Voici le résumé des principales convictions à nourrir pour
réussir à coup sûr à échouer :
- Nous avons
salement besoin du malheur. Être malheureux est certes à la portée du
premier venu. Mais se rendre malheureux, faire soi-même son propre malheur
sont des techniques qu’il faut apprendre (idem pour être en conflit avec
les autres).
- Pour assurer
son malheur, il est bon de définir sa règle de vie comme étant soi-même et
de s’y tenir mordicus, surtout en faisant la sourde oreille à la voix de
sa propre raison qui pourrait nous en écarter.
- Il est
conseillé d’utiliser la glorification d’un heureux passé (enfance,
adolescence, etc.). De minimiser ce que peut nous apporter l’avenir, de
sorte de n’être bien ni dans l’un ni dans l’autre. De bien ancrer toute
chose dans le regret et la culpabilité fataliste : jamais je n’aurais dû,
mais, désormais, il est trop tard. Quitte même à rendre le passé
responsable de choses malheureusement positives. Et il convient enfin
d’appliquer la maxime : il suffit d’insister (l’autre nom pour la
névrose), de redoubler d’effort en toute chose surtout dans l’application
de son malheur, sans jamais remettre en question le système, puisqu’il ne
peut y avoir qu’une seule solution.
- Il est bon
aussi d’acquérir la certitude que nous sommes livrés sans défense à des
forces, des pouvoirs qui échappent à toute maîtrise, à toute conscience,
d’y consentir en souffrant par eux sans retenue.
- N’oublions pas
de recourir à la ruse de l’évitement : vouloir éviter ce qu’on redoute (ou
une difficulté) est le plus sûr moyen de perpétuer la situation ou la
difficulté redoutée. Cela concerne tout particulièrement notre perception
du danger et de la bienséance.
- Le recours à
la prédiction est aussi précieux : il faut et il suffit que nous soyons
convaincus ou nous laissions convaincre par d’autres d’un événement
imminent (ou d’une réalité injuste, etc.) parfaitement indépendante –
soi-disant de notre comportement – pour qu’elle se réalise.
- Il peut être
très utile de se fixer des buts utopiques (utopia= nulle part), en somme
de s’efforcer de ne jamais arriver nulle part.
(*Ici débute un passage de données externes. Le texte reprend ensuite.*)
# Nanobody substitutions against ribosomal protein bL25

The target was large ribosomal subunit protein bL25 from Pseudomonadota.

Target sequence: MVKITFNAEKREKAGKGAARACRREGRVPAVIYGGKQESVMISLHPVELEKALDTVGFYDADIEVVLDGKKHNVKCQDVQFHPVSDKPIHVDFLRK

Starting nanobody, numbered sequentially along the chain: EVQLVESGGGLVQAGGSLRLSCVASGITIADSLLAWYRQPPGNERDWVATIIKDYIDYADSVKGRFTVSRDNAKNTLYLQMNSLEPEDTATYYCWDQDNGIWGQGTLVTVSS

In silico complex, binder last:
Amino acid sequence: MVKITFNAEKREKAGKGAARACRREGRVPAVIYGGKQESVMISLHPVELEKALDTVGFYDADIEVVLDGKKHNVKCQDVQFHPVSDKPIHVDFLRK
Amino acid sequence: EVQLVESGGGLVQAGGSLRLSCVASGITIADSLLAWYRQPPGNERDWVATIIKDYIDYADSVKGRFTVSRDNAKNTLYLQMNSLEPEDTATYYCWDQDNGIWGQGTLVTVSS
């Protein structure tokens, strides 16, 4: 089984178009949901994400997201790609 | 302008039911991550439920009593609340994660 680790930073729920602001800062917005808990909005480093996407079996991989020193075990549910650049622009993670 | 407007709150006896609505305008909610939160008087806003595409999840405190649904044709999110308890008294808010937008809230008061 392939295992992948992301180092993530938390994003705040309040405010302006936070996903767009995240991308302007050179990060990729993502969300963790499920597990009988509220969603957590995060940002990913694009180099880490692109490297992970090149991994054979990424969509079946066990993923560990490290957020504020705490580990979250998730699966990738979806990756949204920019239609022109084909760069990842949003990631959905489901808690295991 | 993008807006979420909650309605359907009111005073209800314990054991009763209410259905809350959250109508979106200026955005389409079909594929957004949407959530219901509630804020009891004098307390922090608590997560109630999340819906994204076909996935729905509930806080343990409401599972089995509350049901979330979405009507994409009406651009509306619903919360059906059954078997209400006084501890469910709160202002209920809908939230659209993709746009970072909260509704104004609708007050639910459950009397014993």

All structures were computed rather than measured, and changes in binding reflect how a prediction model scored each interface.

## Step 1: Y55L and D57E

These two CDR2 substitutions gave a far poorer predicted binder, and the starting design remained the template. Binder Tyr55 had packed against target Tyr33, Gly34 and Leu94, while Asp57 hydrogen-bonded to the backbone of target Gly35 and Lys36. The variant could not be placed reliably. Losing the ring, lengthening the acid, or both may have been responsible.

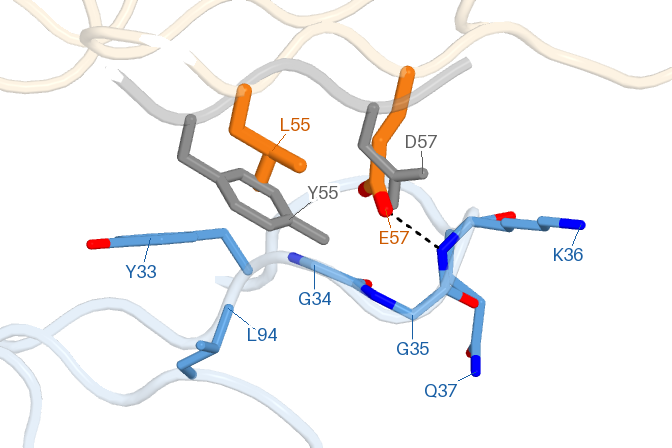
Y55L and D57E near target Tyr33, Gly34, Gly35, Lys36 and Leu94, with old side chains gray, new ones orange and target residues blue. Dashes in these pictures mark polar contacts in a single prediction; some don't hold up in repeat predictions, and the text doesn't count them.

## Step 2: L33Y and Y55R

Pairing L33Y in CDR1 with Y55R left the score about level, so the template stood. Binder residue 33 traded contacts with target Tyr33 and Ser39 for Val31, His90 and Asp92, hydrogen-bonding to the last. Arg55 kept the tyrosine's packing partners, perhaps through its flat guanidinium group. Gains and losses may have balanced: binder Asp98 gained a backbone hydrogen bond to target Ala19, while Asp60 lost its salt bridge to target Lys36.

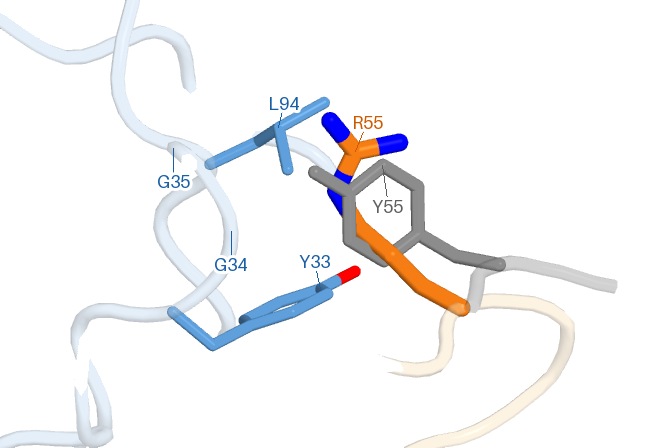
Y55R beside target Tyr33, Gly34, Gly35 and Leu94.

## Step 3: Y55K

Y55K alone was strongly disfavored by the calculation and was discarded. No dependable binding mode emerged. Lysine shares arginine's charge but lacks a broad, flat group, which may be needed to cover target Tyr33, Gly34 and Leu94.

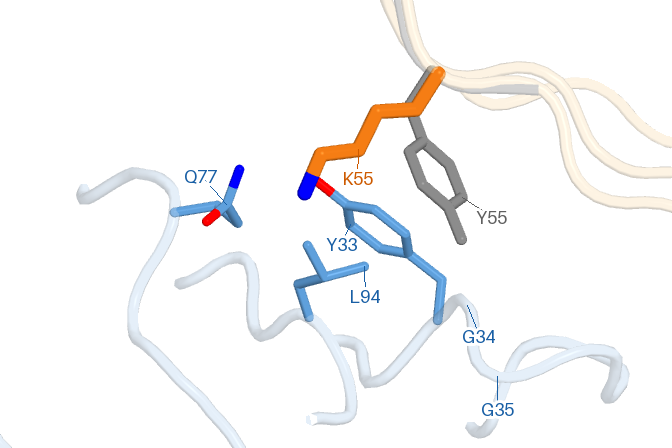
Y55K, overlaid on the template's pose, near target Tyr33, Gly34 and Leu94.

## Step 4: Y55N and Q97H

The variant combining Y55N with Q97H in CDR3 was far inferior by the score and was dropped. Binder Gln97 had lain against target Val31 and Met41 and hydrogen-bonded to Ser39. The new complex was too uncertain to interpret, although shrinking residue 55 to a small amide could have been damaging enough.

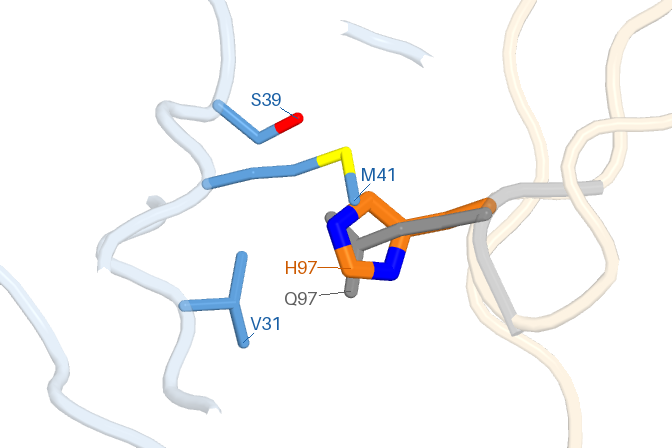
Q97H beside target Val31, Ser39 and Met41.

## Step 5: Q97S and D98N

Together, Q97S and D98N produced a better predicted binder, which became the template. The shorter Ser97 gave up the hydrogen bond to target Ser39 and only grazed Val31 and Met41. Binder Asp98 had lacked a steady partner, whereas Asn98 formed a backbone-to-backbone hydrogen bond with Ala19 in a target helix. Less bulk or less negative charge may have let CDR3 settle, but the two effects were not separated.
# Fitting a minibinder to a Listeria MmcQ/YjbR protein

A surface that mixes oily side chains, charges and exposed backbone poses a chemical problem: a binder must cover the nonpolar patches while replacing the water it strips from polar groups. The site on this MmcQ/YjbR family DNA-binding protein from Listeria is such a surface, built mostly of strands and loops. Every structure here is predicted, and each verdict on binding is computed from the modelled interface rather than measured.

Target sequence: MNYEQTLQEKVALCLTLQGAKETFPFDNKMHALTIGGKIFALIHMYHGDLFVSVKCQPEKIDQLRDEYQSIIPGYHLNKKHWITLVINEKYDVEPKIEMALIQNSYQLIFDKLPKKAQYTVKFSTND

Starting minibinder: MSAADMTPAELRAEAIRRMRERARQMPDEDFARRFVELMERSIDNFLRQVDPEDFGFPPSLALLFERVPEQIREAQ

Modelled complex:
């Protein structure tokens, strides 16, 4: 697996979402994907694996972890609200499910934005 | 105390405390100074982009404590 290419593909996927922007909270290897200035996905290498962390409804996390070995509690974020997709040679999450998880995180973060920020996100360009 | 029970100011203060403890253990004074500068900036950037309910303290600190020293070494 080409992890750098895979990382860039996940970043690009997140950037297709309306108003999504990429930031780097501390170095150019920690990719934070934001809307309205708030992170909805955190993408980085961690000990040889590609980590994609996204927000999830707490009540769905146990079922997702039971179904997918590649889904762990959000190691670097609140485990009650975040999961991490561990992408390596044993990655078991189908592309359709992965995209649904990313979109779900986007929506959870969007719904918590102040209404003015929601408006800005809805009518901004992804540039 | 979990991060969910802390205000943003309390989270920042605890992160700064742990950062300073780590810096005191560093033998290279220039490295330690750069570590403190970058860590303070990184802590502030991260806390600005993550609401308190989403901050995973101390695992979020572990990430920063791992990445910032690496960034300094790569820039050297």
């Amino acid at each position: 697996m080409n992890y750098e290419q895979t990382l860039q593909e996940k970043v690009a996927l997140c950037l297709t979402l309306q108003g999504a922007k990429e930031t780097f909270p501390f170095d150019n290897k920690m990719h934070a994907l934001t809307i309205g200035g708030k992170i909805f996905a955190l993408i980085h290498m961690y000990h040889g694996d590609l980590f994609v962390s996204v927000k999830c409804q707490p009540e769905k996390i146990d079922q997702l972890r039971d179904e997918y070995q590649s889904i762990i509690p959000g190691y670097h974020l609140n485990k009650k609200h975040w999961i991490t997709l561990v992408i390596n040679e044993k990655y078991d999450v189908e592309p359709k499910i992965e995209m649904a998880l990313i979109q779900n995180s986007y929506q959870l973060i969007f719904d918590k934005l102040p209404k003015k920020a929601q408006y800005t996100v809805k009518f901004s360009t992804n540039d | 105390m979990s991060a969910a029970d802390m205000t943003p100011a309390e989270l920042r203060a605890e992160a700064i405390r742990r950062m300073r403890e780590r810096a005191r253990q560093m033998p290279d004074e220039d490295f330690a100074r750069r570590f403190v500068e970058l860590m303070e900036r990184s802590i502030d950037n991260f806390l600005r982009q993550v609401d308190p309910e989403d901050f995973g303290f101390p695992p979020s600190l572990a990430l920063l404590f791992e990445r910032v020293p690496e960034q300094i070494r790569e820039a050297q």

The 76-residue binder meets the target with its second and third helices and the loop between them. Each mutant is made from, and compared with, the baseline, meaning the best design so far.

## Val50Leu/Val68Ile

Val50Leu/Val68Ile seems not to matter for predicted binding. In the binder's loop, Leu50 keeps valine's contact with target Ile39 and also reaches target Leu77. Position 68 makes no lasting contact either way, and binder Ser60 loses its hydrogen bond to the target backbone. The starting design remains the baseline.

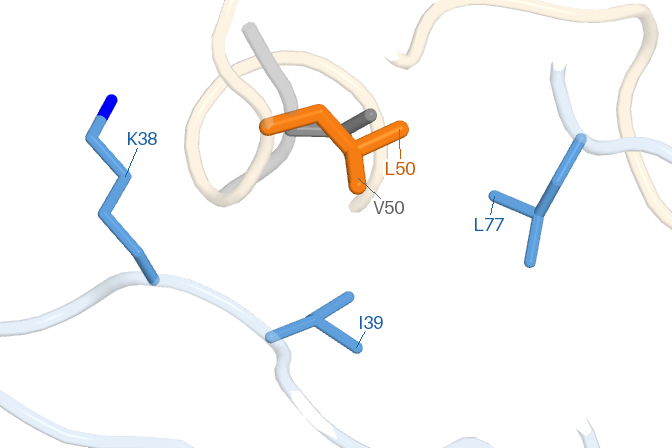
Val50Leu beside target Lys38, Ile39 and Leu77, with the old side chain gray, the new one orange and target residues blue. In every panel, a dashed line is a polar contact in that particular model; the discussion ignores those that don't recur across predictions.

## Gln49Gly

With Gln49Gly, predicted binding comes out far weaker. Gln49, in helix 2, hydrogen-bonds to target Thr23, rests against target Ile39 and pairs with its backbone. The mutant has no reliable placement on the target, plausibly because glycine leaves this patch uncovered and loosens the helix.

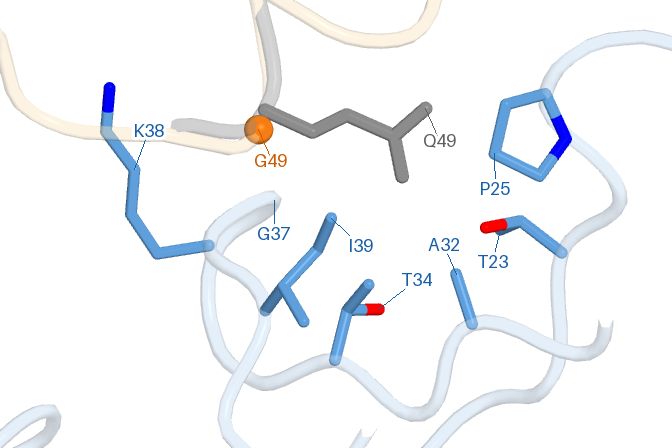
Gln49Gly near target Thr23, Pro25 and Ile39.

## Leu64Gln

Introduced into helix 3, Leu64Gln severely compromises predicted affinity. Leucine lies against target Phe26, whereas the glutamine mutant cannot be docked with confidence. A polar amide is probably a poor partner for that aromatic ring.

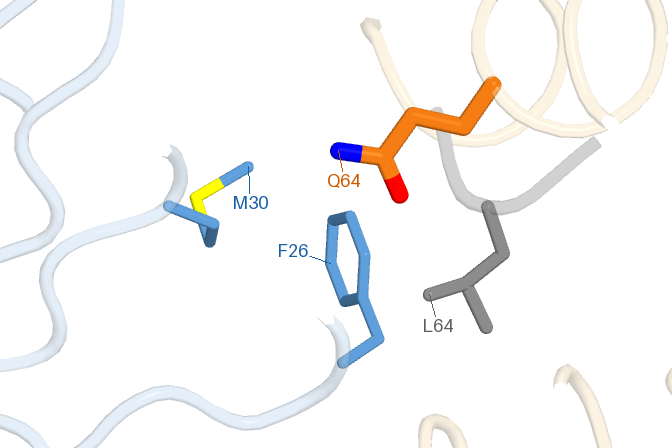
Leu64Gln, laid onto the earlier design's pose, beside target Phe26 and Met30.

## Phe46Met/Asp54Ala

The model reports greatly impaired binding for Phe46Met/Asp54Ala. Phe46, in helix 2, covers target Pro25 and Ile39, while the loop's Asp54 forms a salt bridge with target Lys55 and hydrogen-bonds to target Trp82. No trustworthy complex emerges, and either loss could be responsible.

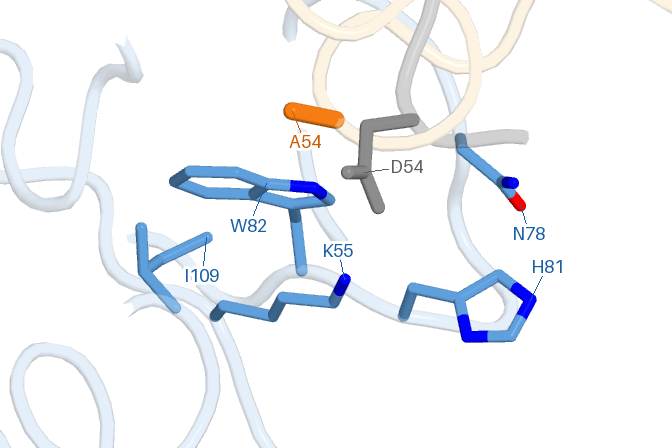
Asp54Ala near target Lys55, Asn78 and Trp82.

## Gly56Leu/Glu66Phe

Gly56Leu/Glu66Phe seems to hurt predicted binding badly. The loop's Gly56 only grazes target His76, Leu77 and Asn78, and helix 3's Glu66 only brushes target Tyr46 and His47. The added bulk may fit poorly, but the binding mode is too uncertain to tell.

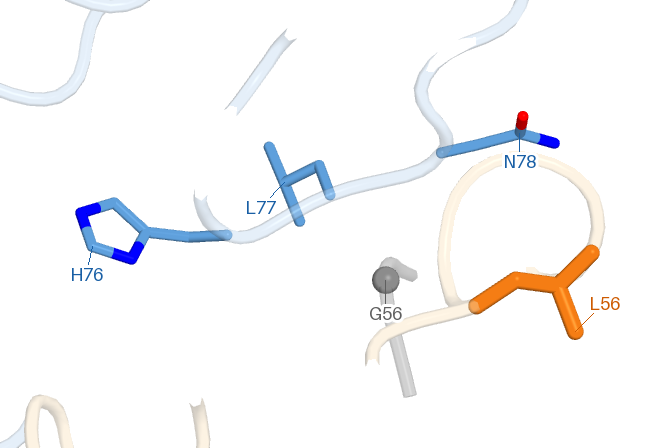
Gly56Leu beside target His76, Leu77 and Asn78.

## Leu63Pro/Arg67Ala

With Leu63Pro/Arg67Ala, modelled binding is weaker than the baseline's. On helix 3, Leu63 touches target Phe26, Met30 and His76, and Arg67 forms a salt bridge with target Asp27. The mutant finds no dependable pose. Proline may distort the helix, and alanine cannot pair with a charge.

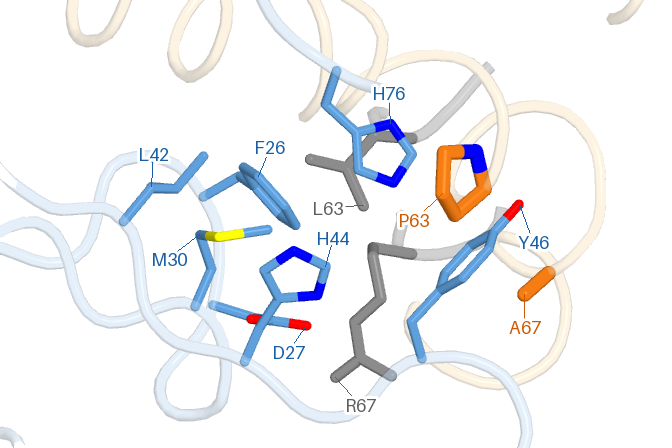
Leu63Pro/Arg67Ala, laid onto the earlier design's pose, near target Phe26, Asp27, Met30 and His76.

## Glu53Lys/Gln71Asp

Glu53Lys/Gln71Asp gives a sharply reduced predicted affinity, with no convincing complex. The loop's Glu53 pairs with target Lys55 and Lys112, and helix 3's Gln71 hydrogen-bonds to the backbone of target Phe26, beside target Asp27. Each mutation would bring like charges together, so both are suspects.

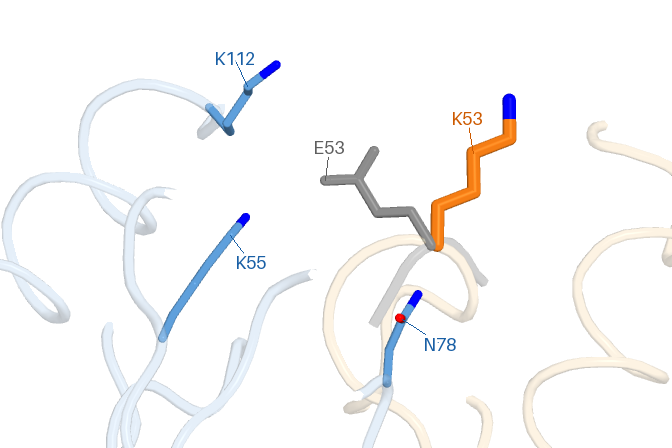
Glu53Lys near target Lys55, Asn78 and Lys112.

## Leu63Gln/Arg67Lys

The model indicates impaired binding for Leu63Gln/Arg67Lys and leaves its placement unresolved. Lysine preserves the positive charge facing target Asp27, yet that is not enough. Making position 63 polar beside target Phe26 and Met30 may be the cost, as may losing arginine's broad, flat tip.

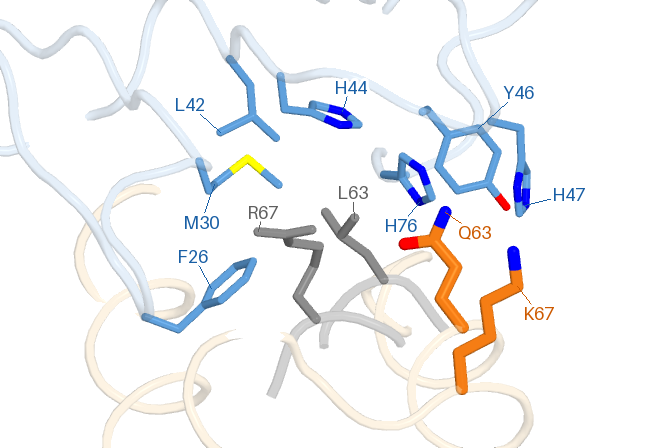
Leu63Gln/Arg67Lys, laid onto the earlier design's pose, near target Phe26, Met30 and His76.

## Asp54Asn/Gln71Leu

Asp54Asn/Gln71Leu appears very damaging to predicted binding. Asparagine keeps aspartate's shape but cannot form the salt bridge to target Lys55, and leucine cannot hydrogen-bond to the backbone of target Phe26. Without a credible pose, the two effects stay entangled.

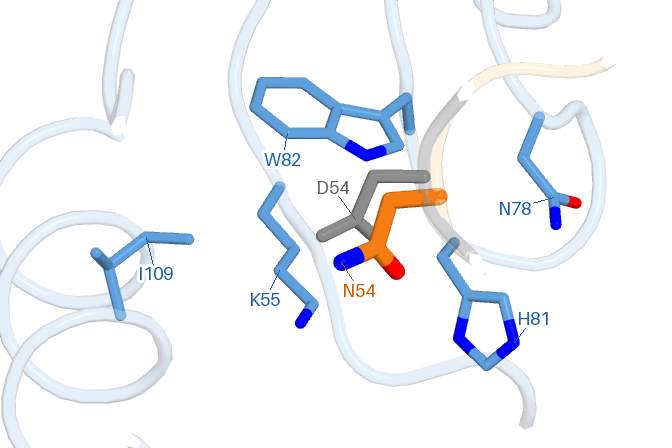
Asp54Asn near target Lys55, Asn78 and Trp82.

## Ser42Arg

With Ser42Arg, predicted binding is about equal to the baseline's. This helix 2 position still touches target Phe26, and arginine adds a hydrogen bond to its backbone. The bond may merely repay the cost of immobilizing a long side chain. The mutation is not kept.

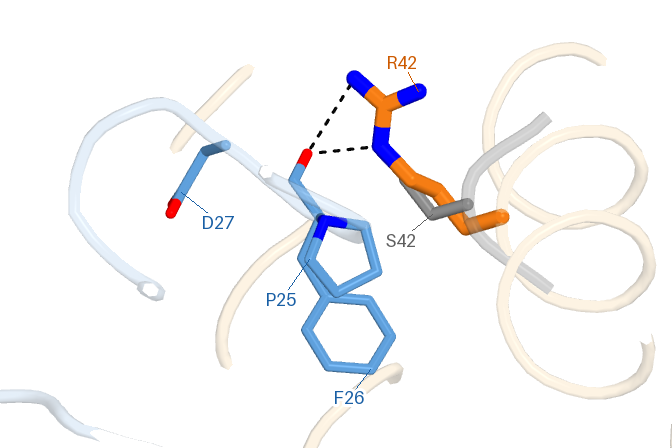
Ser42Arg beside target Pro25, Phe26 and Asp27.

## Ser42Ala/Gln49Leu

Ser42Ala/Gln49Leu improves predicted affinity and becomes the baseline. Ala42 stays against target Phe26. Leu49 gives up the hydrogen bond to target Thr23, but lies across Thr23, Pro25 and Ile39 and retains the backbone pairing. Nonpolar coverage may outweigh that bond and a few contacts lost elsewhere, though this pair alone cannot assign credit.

Chacun comprendra que plus
le but est élevé, noble, plus il demande d’efforts et de temps. Ne pas
arriver est alors acceptable.
- Pour échouer,
n’oublions pas de pratiquer la démolition des relations en semant toujours
la confusion entre les faits (objets ou ressentis) et la relation (gain ou
soupçon). La variante puritaine recommanderait ici de tout faire sans ne
jamais en tirer aucun plaisir.
- L’un des musts
consistera à se soumettre au paradoxe du « Sois spontané !», une
variante du « Sois heureux !». Comment accomplir par la volonté
ce qui devrait être spontané ? La confusion, soigneusement entretenue en
doubles contraintes paradoxales, permet une fantaisie illimitée.
- Le piège de
l’amour qui devrait être une liberté, alors qu’il réclame une fidélité (ou
une constance), va nous aider aussi grandement. Il suffit de ne jamais
accepter en toute simplicité et gratitude ce que la vie peut nous offrir à
travers l’affection de quelqu’un, en se posant plein de questions, en
restant vigilant et sceptique ; ça marche à tous les coups !
- N’oublions pas
de pratiquer à propos de tout, mais tout particulièrement de l’altruisme,
la stratégie du doute et celle du soupçon : il y a toujours des motifs
moins avouables, moins nobles derrière de bonnes intentions ou de bonnes
actions ! Dans la relation d’aide comme dans le dévouement, il y a risque
de collusion : je voudrais être sanctionné, confirmé, dans la vision que
j’ai de moi-même ou dans ce que je désire montrer. L’autre est alors
désiré tel qu’il me le faut.
- L’opacité
demeure un atout précieux : il s’agit d’affronter toutes les preuves du
contraire en continuant de tenir ses avis, sa propre conduite pour
évidente et normale ; ce sont les autres qui sont…
- Pour bien
consolider l’enfer, il faut considérer la vie comme un jeu à somme-zéro
dans lequel la seule alternative est de perdre ou de gagner. L’enfer y
gagnera encore si nous considérons toute la vie comme un jeu à somme-zéro,
en imaginant qu’on ne peut gagner tous les deux, qu’il faut vaincre
l’autre pour ne pas se perdre soi-même, et qu’il est impossible de vivre
en équilibre, en harmonie.
- En résumé,
comme le disait Dostoïevski dans Les Possédés : L’homme est
malheureux parce qu’il ne sait pas qu’il est heureux. Ce qu’il faut
traduire par la situation est désespérée, et la solution désespérément
simple !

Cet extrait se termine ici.